For students of the Holocaust, however, Flick was also the family name behind one of the largest industrial combines of Nazi Germany, in whose factories perhaps 30,000 enslaved labourers died. Dr Flick's grandfather, Friedrich, was sentenced to seven years for this after the war, of which he served three, without expressing remorse; and most of his fortune was confiscated. There remained enough, however, to provide the foundation for a new and even larger fortune, so that by the time he died in 1972 he was once more rich beyond imagination.
David Selbourne, the political philosopher, has urged Balliol, his "old college", to find the "moral courage" to renounce the gift. Yet the ethics committee of Oxford University has concluded that the money used to found the chair does not derive from objectionable practice.
They would, wouldn't they, retort the attackers of Balliol, and launch into ever more inventive parlour games.
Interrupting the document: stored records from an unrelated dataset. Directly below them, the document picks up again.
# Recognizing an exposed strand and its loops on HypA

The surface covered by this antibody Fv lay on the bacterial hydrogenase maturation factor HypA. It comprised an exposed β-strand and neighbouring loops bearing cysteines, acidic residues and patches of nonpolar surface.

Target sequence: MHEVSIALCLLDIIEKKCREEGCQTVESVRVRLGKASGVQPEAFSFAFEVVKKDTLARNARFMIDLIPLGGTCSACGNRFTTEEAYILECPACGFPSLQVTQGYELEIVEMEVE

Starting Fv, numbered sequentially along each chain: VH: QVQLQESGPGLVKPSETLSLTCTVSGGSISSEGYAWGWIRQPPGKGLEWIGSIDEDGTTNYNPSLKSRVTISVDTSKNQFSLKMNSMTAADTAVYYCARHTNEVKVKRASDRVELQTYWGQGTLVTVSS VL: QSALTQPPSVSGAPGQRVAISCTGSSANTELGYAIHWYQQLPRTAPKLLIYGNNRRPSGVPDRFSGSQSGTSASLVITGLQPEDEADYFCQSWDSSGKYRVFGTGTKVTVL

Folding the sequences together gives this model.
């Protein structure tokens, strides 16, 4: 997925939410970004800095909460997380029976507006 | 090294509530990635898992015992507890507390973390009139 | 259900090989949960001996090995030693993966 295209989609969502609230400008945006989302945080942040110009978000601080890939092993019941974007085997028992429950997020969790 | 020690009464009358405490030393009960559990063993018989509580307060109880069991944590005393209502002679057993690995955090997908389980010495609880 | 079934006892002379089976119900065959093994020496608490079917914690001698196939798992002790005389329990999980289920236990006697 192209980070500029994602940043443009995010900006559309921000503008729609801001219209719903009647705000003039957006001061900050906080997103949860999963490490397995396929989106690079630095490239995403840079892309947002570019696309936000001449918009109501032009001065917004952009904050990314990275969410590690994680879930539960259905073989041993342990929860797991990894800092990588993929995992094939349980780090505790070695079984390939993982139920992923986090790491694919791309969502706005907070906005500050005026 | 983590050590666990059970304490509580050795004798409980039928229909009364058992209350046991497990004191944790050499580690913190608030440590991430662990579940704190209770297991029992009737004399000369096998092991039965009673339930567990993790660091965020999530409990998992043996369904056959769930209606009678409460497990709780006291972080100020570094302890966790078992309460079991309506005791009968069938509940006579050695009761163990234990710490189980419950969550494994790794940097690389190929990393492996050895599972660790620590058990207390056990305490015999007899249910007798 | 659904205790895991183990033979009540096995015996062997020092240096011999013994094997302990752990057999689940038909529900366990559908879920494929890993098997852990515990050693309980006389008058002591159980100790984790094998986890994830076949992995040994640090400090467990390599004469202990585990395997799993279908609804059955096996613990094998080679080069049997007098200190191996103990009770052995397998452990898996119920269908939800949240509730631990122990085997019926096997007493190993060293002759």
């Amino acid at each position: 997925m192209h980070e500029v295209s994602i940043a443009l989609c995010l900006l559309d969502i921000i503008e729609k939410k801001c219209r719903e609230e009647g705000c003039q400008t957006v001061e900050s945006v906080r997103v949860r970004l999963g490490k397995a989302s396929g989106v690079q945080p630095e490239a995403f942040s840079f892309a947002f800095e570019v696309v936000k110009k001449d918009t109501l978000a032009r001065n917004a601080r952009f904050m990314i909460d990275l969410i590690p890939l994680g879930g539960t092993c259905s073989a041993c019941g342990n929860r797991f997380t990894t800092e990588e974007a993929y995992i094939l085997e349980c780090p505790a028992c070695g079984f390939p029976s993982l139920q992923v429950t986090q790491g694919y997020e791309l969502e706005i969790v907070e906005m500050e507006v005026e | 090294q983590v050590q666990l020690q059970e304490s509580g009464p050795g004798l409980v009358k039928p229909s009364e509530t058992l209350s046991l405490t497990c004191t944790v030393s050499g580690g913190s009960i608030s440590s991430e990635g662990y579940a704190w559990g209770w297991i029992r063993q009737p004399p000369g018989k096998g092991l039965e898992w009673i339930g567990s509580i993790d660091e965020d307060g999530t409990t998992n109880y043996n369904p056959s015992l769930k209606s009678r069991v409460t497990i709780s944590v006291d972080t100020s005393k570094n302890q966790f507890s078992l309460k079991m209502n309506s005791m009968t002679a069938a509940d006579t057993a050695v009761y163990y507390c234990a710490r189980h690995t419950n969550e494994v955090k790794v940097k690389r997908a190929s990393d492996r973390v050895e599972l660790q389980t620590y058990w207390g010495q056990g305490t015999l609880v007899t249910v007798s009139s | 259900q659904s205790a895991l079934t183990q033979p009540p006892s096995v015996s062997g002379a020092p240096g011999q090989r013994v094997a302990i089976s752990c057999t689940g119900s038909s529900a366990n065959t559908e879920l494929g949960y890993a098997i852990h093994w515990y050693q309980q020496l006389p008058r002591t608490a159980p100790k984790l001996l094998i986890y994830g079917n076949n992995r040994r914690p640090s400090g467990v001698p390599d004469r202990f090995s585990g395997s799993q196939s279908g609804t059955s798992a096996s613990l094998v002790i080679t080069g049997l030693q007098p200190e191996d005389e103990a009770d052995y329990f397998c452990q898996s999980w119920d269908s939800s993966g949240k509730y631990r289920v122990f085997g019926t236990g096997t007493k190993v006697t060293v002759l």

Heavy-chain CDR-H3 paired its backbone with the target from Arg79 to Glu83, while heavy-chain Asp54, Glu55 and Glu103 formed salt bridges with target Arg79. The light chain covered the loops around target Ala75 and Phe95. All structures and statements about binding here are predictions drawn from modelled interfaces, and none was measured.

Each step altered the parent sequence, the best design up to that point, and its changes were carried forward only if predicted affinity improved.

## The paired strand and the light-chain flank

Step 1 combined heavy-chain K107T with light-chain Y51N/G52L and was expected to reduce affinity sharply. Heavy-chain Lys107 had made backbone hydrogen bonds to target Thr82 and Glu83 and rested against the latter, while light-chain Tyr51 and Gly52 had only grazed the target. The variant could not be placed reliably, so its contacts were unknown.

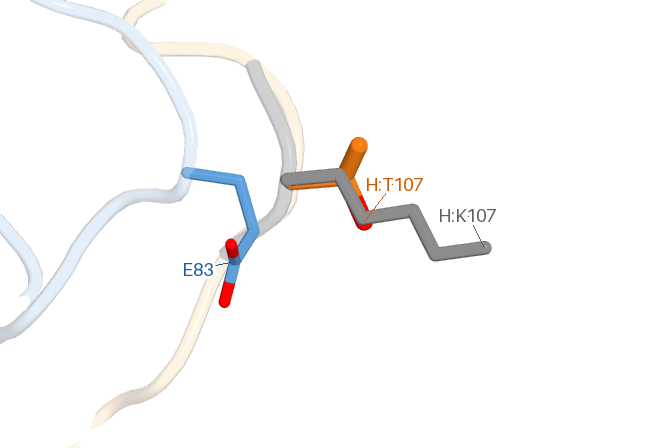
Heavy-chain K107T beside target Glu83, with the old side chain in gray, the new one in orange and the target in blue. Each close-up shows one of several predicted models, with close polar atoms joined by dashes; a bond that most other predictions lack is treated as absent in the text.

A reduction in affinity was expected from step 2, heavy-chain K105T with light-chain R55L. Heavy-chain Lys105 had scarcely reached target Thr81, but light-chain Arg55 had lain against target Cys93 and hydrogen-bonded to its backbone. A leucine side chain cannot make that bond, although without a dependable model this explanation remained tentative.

You would have thought it hard to improve on the Rupert Murdoch Professor of Communication Studies, Jean ("dropped") Aitchison, who has just completed delivering the Reith Lectures. But how about a Josef Stalin Chair of Minority Rights, or a Michael Howard Chair of Penal Policy?
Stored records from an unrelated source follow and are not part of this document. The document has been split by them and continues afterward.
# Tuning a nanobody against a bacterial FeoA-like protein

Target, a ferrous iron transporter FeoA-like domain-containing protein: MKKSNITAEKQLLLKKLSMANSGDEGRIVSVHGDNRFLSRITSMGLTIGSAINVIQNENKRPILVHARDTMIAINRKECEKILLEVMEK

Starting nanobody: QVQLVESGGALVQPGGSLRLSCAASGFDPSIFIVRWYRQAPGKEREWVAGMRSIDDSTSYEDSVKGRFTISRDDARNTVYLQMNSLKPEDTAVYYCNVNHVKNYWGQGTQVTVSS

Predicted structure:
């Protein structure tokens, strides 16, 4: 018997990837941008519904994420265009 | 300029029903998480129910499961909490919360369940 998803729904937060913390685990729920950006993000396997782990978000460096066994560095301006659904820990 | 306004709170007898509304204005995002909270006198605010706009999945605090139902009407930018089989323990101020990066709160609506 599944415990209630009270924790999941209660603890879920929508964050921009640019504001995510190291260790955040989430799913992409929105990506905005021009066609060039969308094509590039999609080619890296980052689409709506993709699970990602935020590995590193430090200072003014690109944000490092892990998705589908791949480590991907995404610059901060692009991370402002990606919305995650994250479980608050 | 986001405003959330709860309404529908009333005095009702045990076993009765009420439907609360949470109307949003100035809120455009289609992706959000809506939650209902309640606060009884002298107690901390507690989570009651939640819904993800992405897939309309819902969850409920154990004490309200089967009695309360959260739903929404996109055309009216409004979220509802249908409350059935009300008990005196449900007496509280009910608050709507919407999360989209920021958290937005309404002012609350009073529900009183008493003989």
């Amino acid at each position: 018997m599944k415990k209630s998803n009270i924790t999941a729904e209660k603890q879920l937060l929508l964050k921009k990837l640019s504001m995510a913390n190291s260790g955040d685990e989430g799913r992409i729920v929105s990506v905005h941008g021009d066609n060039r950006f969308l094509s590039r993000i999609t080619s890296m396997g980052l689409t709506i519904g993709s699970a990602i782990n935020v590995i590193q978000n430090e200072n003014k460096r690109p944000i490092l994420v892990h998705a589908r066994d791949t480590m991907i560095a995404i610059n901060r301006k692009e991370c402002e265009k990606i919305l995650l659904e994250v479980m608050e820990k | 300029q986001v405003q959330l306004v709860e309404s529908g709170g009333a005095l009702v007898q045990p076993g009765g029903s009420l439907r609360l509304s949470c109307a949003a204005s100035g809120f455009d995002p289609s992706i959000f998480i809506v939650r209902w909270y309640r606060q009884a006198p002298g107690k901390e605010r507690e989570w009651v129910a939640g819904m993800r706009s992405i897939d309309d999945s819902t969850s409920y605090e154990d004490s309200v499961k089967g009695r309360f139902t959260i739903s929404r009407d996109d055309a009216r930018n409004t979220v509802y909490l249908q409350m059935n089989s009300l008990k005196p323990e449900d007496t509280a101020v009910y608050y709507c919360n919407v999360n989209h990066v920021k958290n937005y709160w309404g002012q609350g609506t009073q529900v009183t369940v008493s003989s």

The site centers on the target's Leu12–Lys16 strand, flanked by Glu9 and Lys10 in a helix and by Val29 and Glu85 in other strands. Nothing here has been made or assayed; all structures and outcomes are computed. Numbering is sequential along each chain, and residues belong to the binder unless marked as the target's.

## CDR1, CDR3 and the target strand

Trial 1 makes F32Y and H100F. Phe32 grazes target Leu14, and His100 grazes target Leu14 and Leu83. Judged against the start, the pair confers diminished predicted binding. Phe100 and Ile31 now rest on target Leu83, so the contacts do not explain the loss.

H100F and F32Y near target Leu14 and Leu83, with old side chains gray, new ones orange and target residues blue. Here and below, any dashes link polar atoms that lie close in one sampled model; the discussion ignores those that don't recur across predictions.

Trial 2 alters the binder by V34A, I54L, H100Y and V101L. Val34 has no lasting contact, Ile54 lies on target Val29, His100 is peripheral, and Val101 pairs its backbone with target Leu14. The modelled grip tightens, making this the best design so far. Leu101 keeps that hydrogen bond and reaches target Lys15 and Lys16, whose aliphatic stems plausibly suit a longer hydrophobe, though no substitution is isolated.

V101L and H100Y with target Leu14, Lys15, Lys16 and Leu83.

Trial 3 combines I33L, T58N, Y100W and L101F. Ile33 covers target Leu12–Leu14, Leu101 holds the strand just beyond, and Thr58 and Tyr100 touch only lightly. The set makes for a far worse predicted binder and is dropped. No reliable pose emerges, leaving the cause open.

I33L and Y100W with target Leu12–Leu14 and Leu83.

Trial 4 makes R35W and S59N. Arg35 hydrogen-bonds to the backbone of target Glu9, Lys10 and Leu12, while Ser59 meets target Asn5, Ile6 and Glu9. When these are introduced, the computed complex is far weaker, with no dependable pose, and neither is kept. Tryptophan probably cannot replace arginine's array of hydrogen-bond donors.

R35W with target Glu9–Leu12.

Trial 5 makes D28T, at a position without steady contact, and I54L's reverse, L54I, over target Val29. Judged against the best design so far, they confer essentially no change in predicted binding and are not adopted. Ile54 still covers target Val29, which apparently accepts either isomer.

What particularly offends the opponents of Mr Flick is exactly the factor that extracts the money from rich patrons in the first place: the fact that their names will live forever, gradually acquiring a lustre that obliterates all memories of the source of the fortune. But this is a process that has been going on for as long as there have been rich men and civilisation. All the great fortunes of the ancient world derived from slavery: Maecenas, who gave his name to a rich man's patronage of the arts, would hardly have satisfied a modern ethics committee.
The great 19th-century philanthropists - Carnegie, Rockefeller and even Ford - may now be remembered for the libraries and foundations, but they made their money off sweated labour in appalling conditions. At some stage, surely, the good that a man does by spending his fortune must outweigh the evil that his ancestors did in getting and defending it. Many of the great British fortunes of the 18th and 19th centuries were founded on the slave trade, or on the exploitation of India: we no longer hold their heirs responsible for this.
Christina Hardyment, editor of the Oxford Magazine, points out that almost all the colleges were themselves founded as acts of reparation by powerful men with a great deal on their consciences. In the Middle Ages, when religion and education were almost synonymous, to found a college was a more direct means of atonement than it may seem nowadays.
The Catholic tradition of endowing masses to be said for your soul simultaneously added to the splendour of the family name and confessed its need for forgiveness. Fr Herbert McCabe, a Dominican philosopher at Blackfriars in Oxford, once said that All Souls, where Masses were to be said for the soldier at Agincourt, is "the largest war memorial in the world".
Perhaps Mr Flick's real problem is not that people are worried about the source of his money but about its destination. The establishment of a Chair of European Thought doesn't, somehow, seem to make up for the sufferings that may have gone into establishing the fortune that endowed it. But that is not because we have grown morally more exquisite than preceding generations; it is because we have lost faith in our culture.